I'm trying to find an odm for my next project and this project looks better for me than odmantic.. The only thing missing is better many to many and foreign key alike structures like this :/
This issue is stale because it has been open 30 days with no activity.
This issue was closed because it has been stalled for 14 days with no activity.
Please consider reopening this issue. As a workaround, I'm currently trying to work directly with arrays of subobjects, but the support for that is also rather weak currently. Several of the standard MongoDB queries for accessing and manipulating array elements are obscured by the high-level beanie API.
Hi @aknoerig , Could you please share the queries you do to me understand the use case better? Maybe I can add a special Generic for this case to tell Beanie to handle such relations.
Like:
class Door(BaseModel):
height: int
width: int
class House(Document):
door: Embedded[Door]
And the same for lists : List[Embedded[...]]
But I want to understand the use case a bit better to get which queries should be covered
I'm not this issue's owner, but I want this feature for better structure. Here is my case:
class User(BaseModel):
uid: int
nickname: str
class UserGroup(Document):
gid: int
users: List[User]
Without this, I have to update UserGroup (which includes every user in the user group) to update one user's nickname, and it's looks so bad.

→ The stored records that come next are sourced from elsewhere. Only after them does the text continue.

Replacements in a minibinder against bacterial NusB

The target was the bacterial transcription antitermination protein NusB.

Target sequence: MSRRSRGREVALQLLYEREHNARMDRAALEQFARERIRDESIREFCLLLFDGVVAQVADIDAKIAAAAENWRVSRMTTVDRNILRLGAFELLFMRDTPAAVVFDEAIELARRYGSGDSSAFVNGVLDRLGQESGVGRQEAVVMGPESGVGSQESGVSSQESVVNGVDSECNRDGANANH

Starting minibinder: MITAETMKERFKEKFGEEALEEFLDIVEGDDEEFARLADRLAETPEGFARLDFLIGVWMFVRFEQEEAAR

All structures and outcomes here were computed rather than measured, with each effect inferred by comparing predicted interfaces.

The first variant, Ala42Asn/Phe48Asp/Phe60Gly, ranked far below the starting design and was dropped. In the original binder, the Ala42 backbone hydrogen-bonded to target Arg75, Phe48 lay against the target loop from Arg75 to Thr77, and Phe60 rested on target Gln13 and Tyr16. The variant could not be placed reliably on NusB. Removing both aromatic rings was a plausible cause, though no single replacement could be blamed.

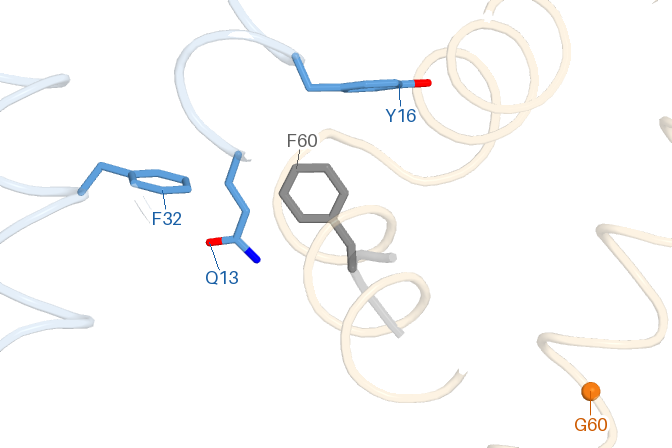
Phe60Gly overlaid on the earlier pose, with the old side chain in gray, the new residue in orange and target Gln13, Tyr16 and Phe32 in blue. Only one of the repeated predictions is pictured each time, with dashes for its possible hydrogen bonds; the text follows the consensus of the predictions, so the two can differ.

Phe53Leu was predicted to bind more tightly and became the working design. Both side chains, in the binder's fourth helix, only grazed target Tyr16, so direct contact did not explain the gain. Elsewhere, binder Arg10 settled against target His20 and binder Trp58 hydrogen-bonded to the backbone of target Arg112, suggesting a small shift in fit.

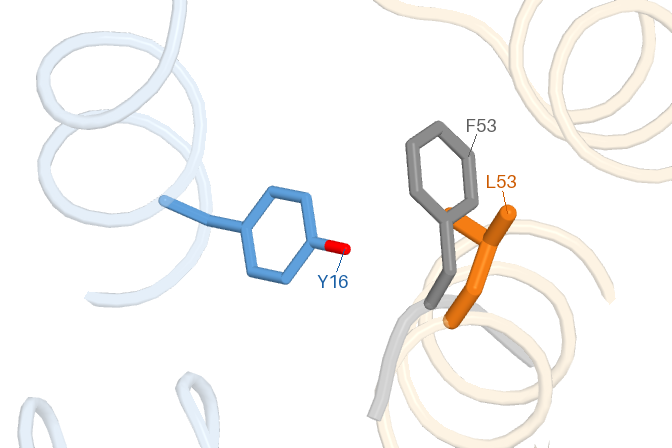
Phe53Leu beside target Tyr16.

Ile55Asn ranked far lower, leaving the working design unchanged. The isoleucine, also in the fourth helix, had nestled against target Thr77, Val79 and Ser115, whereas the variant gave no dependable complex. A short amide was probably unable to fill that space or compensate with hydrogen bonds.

+1 for this feature. I also need to be able to update a nested model by it's nested ID.
That said, I think you might be able to accomplish this with array_filters:
await UserGroup.find_one(UserGroup.id == group_id).update(
{"$set": {"users.$[u].nickname": "new name"}},
array_filters=[{"u.uid": user_to_update.uid}],
)
But it would be great to have a nicer way to do that natively with Beanie
Actually this is even simpler with mongo's positional $ operator
await UserGroup.find_one({UserGroup.id: group_id, "users.uid": user_to_update.uid}).update(
Set({"users.$.nickname": "new name"}),
)
First of all thanks for this fine and very useful library. Given that it's surprisingly difficult to make FastAPI/pydantic work seamlessly with MongoDb, this effort is very much welcome!
Is there any plan to support embedded documents?
MongoDb supports two basic patterns for modelling slightly more complex data structures: relations and embedded documents. Relations are already well-supported in beanie via the
Link
type, but I could not find any mentioning of how to make use of embedded documents.